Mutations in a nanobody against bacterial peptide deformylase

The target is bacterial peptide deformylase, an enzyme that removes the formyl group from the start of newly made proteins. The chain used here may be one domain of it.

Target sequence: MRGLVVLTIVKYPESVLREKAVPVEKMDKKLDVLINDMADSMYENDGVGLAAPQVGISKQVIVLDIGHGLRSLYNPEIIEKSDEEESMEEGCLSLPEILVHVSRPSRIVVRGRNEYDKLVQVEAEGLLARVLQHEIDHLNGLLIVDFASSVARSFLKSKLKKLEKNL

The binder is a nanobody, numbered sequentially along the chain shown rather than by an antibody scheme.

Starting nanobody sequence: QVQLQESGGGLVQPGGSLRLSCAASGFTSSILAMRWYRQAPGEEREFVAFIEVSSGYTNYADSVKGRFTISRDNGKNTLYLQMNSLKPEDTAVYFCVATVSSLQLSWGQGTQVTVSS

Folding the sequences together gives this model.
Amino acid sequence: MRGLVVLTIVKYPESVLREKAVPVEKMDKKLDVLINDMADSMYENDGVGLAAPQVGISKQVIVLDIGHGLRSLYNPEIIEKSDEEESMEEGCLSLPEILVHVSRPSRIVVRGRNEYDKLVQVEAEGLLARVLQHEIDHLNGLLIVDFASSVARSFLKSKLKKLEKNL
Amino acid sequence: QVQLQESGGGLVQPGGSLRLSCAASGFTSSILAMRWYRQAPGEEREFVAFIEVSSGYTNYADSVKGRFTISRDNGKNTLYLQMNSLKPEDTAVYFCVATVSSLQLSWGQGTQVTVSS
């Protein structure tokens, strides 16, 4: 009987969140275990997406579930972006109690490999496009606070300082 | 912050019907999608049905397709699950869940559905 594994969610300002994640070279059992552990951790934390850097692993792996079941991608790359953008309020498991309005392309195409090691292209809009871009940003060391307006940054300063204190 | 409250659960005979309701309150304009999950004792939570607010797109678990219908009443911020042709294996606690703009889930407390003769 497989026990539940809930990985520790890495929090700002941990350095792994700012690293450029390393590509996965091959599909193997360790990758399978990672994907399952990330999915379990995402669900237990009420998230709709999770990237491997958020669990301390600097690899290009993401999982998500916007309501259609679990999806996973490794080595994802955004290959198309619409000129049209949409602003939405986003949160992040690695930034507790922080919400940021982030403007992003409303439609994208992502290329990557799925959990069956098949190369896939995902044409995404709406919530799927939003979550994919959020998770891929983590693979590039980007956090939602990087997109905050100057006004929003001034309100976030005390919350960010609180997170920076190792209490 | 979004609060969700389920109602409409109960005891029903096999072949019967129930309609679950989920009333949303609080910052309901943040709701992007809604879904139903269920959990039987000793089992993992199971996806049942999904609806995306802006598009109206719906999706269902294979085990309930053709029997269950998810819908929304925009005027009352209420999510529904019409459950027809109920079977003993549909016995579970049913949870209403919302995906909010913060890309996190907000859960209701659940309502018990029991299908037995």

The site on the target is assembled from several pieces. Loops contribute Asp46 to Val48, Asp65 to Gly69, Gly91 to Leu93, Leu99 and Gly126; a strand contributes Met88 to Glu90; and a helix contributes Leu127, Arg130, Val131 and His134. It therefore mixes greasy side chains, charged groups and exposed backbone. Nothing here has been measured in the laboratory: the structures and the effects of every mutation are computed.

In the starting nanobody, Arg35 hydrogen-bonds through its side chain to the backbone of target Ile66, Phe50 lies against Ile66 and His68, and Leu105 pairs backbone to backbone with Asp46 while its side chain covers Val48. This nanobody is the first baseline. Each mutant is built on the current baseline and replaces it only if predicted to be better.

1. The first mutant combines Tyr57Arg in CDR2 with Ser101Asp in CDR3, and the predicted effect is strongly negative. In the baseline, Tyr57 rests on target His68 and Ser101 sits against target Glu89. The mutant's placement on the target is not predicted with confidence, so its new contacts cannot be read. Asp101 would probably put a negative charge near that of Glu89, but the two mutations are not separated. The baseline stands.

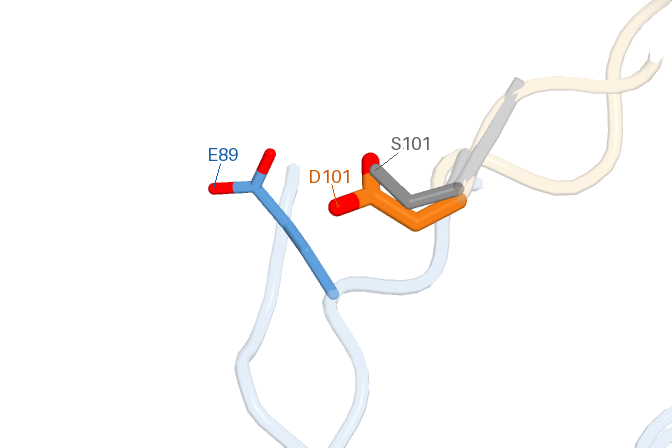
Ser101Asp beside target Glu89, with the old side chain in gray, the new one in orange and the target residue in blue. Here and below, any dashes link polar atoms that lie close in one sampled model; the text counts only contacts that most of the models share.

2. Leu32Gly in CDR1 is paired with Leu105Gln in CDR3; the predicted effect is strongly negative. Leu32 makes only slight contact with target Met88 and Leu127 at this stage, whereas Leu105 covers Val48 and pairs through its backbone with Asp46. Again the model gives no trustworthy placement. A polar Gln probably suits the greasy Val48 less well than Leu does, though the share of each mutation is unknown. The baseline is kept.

--

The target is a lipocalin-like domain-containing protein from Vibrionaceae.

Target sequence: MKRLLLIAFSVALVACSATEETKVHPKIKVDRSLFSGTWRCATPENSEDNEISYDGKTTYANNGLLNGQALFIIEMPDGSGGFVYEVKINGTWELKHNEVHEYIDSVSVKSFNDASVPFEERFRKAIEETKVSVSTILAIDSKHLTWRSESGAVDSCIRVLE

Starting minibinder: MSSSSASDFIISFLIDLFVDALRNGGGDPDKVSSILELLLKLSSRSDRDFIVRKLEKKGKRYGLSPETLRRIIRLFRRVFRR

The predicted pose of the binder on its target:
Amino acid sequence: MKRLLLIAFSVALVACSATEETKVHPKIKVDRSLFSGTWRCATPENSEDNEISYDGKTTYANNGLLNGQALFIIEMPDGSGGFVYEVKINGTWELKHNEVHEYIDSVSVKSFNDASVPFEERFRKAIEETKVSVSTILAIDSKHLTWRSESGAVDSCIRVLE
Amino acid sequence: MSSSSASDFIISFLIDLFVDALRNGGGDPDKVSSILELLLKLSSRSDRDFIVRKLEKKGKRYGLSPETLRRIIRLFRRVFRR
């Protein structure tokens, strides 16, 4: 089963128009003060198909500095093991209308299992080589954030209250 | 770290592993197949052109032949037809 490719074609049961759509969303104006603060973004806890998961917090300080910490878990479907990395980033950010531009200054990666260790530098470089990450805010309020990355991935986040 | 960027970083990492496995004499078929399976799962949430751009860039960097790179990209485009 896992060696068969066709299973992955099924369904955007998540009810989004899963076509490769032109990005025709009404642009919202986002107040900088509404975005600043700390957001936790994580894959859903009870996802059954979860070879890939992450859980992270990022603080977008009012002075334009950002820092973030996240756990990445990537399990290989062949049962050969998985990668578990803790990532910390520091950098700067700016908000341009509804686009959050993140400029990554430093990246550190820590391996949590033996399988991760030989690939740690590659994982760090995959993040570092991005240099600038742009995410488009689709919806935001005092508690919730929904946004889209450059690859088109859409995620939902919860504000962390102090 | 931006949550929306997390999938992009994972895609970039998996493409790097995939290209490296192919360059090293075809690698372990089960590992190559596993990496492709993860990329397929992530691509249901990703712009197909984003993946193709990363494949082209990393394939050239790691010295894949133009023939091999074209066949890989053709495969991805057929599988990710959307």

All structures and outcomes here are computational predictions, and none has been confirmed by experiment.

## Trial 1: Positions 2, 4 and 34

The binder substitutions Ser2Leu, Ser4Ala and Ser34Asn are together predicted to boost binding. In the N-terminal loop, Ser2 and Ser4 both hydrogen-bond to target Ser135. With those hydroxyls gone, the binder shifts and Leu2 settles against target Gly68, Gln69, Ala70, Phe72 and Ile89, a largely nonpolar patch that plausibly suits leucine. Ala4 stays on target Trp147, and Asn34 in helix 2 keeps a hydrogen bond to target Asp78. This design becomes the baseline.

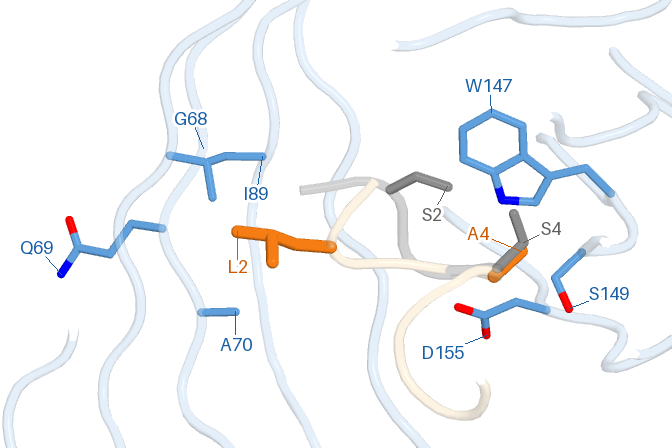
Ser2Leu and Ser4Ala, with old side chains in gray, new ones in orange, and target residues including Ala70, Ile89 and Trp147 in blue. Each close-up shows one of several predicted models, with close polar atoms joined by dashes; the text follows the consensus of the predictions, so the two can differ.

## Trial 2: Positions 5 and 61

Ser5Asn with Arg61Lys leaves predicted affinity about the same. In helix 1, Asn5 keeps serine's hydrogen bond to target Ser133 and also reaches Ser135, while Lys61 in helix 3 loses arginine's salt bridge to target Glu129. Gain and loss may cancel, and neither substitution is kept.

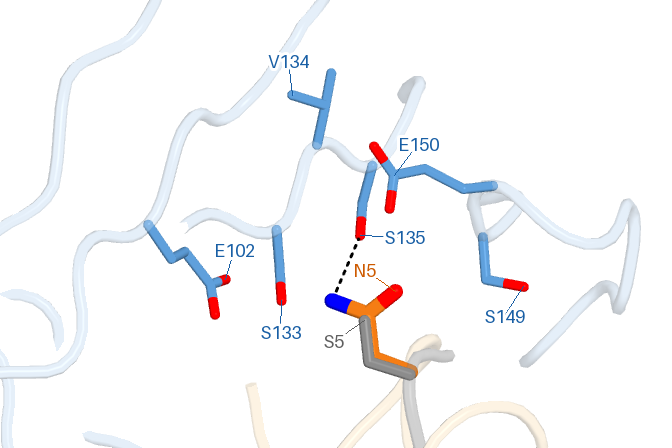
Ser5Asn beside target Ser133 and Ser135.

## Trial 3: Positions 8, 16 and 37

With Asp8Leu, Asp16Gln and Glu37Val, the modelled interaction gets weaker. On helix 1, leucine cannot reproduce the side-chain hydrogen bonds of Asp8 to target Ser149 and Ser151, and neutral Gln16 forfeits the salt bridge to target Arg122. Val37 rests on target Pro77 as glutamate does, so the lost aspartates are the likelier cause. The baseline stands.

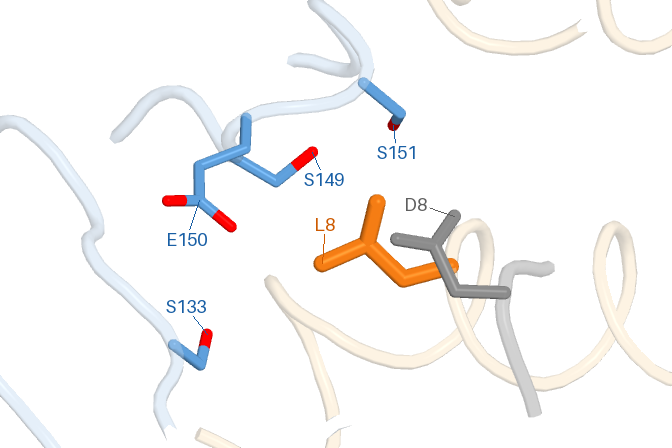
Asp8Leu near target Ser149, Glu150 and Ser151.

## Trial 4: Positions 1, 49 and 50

DIRECTIONS FOR THIS TASK => Copy out each line in the preceding records that contains "peptide".

SOLUTION FOR THIS EXERCISE =>
Mutations in a nanobody against bacterial peptide deformylase
The target is bacterial peptide deformylase, an enzyme that removes the formyl group from the start of newly made proteins. The chain used here may be one domain of it.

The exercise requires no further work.